Houston, we have Lyft off

On Friday, Lyft was the talk of the town as it sped past ridesharing rival Uber to be the first to file publicly for an IPO. 

Wait a minute -- didn’t both Lyft and Uber already “confidentially” file for their IPOs back in December? 

Yep, great memory.

So we’ve known that both companies would go public in 2019, but since Lyft filed its S-1 with the SEC first, it will likely be the first to actually list -- meaning have stock available to buy on a public exchange, like the New York Stock Exchange. 

Why do we care?
This is the first major ridesharing company to file its financials for public scrutiny, meaning it's our first chance to see what this type of business is running under the hood.

Let’s kick the tires

From the get-go, Lyft has branded itself as the underdog fighting to nab market share from the incumbent Uber.

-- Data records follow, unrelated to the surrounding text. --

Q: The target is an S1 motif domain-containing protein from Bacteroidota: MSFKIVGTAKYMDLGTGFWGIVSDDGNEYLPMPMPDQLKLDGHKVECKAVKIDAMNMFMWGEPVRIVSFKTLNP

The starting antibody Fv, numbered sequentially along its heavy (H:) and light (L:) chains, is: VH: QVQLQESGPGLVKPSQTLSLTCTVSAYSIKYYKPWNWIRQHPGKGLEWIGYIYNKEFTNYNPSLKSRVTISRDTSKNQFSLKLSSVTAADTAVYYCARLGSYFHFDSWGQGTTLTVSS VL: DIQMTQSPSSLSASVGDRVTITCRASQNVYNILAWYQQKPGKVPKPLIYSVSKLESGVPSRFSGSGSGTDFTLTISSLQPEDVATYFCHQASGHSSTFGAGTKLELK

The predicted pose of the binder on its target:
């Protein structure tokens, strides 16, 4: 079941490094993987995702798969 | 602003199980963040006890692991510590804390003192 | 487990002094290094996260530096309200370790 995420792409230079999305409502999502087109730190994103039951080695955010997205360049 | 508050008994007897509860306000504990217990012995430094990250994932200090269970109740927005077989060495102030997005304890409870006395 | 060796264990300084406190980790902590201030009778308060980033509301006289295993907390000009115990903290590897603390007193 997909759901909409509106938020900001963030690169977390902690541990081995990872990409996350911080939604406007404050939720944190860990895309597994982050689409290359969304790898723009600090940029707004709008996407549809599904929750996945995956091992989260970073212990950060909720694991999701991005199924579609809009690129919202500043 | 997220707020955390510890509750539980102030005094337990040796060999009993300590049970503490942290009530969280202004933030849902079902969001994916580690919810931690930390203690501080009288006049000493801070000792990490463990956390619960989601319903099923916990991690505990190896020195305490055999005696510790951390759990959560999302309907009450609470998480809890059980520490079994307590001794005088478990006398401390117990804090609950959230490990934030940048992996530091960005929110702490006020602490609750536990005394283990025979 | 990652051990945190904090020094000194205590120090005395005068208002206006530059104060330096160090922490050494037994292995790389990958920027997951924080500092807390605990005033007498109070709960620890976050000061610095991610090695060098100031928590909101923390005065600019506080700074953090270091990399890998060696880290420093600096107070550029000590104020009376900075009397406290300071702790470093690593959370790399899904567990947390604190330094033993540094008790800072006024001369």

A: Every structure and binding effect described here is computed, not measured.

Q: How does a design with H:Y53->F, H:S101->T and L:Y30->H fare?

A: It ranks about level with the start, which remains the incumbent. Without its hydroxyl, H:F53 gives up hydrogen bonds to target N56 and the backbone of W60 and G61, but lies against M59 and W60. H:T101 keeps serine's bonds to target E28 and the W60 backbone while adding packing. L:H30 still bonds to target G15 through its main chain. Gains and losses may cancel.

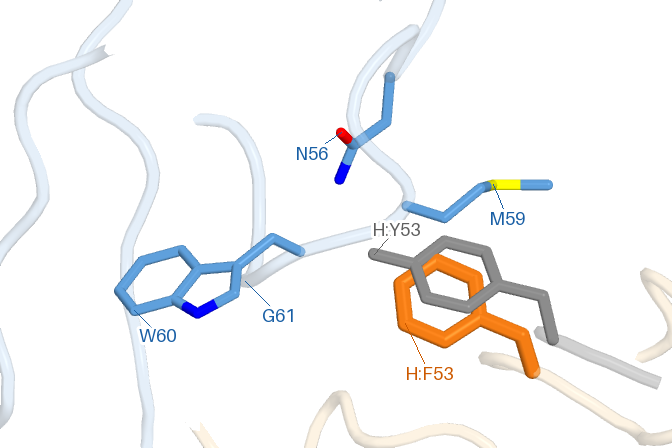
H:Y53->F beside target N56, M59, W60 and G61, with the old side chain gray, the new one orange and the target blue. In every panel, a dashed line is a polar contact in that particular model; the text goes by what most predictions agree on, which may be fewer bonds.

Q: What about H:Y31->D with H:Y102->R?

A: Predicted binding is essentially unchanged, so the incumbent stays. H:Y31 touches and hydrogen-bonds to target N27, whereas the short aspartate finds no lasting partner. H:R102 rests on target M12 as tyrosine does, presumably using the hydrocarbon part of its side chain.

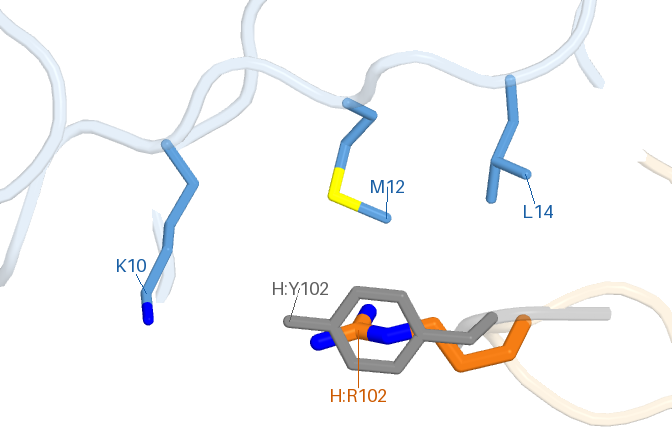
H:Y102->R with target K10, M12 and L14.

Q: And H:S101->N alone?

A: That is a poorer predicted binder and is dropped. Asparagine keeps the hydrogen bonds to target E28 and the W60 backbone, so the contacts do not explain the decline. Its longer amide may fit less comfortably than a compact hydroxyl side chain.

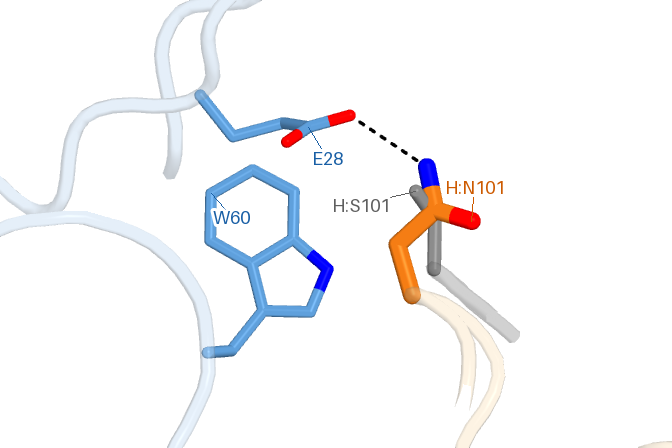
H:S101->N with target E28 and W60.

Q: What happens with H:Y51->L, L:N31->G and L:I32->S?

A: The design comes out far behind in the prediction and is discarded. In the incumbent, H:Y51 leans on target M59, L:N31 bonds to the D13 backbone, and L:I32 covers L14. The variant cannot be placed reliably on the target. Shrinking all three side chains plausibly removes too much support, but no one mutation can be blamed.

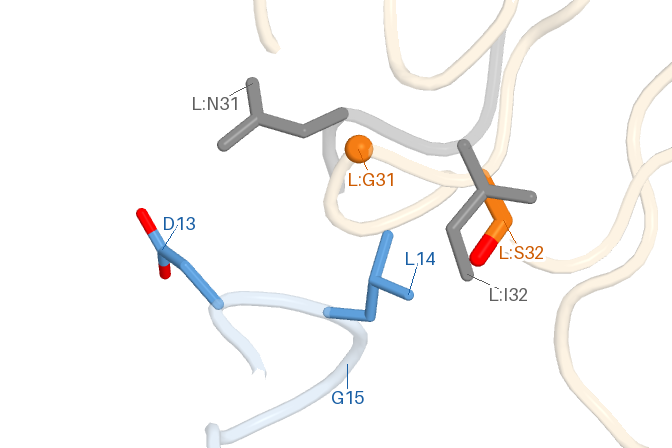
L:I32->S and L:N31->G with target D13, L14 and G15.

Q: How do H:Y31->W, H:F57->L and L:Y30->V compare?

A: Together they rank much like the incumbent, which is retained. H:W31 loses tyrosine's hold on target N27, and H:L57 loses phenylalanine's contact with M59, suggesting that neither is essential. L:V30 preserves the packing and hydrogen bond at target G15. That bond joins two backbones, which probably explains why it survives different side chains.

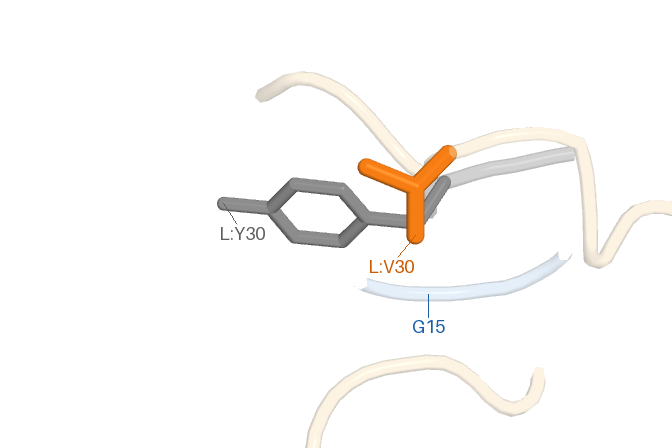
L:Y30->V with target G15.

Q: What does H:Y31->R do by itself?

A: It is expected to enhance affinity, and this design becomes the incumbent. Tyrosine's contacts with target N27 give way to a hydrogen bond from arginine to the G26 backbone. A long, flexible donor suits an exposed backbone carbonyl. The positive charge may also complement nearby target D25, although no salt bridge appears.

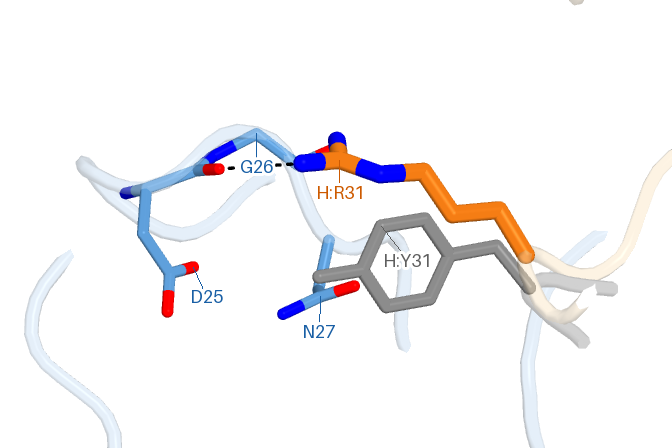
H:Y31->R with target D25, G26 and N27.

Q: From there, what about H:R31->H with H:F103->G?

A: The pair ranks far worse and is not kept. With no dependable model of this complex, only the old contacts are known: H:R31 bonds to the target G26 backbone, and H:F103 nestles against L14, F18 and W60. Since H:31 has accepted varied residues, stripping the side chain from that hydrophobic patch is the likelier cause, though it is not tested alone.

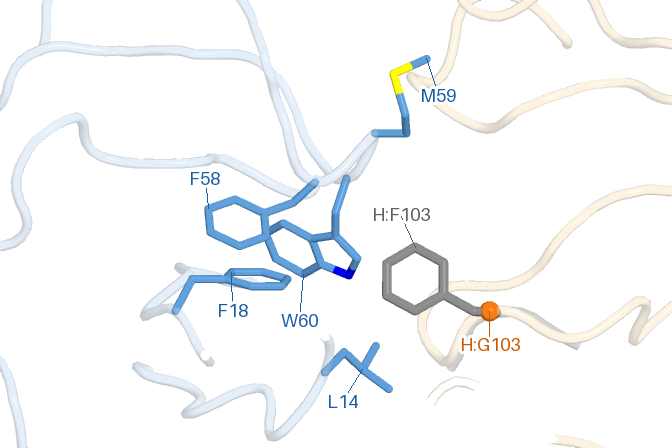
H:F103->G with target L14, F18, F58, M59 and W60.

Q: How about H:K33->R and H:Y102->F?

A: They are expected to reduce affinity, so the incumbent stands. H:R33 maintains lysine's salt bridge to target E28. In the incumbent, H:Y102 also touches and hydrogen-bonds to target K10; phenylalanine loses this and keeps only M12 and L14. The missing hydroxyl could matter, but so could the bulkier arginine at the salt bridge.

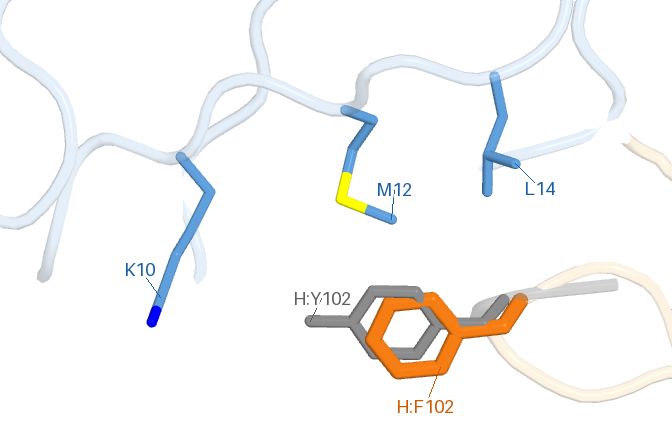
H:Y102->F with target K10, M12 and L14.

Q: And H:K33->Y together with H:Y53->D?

That narrative has served the company well:
According to Friday’s filing, Lyft now has 18.6 million active riders and holds 39% of the US ridesharing market (as of a couple months ago), up from just 10% back in 2015. 

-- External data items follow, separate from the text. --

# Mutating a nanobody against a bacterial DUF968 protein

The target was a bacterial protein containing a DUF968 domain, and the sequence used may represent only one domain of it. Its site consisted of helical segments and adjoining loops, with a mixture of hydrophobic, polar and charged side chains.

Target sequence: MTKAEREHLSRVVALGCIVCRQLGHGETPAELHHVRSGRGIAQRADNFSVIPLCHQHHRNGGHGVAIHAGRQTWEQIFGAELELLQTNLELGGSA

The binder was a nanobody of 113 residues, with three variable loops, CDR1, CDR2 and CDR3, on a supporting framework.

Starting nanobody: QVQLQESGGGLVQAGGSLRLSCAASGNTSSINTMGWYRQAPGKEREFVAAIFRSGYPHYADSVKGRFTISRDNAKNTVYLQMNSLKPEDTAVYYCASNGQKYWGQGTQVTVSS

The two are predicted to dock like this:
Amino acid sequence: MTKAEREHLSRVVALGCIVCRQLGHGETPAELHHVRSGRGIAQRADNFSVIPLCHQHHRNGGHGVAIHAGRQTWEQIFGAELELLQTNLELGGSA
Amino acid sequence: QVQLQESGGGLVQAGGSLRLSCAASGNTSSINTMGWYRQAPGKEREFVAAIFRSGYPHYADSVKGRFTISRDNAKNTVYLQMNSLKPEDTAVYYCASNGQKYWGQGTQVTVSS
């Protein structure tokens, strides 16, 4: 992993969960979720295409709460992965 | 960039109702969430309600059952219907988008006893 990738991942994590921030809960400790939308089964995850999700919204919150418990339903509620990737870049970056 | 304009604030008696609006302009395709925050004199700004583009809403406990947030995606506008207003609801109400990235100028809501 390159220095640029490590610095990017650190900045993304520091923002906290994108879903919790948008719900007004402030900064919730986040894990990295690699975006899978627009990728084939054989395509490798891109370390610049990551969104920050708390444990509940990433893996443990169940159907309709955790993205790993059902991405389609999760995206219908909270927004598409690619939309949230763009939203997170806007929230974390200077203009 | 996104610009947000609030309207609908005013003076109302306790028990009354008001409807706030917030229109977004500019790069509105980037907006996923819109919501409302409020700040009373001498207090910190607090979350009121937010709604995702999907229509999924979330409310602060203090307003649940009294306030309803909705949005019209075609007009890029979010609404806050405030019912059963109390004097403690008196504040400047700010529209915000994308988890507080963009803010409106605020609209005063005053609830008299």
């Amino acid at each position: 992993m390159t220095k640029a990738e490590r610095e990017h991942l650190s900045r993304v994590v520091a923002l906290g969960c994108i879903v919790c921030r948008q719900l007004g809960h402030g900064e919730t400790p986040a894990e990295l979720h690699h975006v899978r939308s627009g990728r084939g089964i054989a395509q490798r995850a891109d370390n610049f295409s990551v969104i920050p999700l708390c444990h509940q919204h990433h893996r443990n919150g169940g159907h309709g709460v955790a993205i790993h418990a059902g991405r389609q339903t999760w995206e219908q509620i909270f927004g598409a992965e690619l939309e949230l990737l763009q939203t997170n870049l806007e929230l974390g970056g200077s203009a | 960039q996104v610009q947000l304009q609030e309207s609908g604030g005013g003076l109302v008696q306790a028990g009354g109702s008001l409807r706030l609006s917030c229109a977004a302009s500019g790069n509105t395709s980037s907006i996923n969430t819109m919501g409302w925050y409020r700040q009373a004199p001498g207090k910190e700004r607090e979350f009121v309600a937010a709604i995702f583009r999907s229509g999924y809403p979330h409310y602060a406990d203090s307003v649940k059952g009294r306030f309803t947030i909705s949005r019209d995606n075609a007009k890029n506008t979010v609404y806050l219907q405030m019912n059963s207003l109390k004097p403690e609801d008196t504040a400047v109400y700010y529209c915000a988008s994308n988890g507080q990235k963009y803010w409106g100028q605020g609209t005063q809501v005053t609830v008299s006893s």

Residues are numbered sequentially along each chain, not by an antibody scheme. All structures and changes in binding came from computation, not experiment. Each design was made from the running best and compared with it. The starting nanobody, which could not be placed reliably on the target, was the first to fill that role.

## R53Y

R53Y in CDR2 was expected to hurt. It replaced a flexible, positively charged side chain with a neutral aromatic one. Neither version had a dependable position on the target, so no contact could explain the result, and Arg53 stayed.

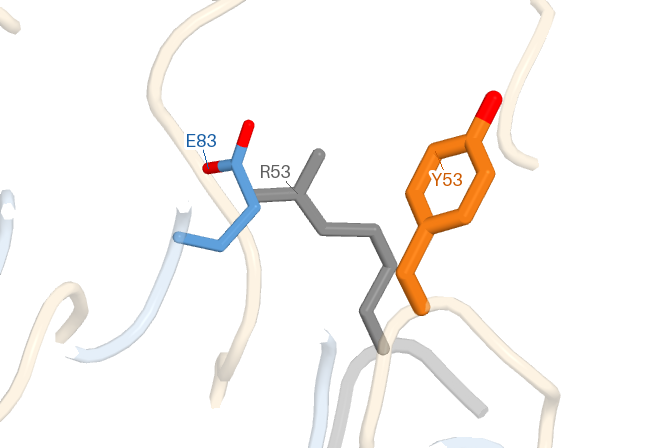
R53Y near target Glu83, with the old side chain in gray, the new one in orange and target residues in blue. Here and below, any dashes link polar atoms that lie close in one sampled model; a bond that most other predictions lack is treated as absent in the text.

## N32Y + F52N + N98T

Lyft is hoping going public will help it raise the substantial amount of capital it needs to shed its underdog status. 

It’s not easy being pink

Despite Lyft’s impressive rider growth, it is still nowhere near profitability -- the company lost $911 million in 2018. 
In the company’s race to catch Uber, Lyft has spared no expense -- highlights include entering the scooter race and suing New York City.

When Lyft goes public, it will join a long list of companies that went public prior to turning a profit -- some turned out just fine (Shopify), while others not so much (Blue Apron).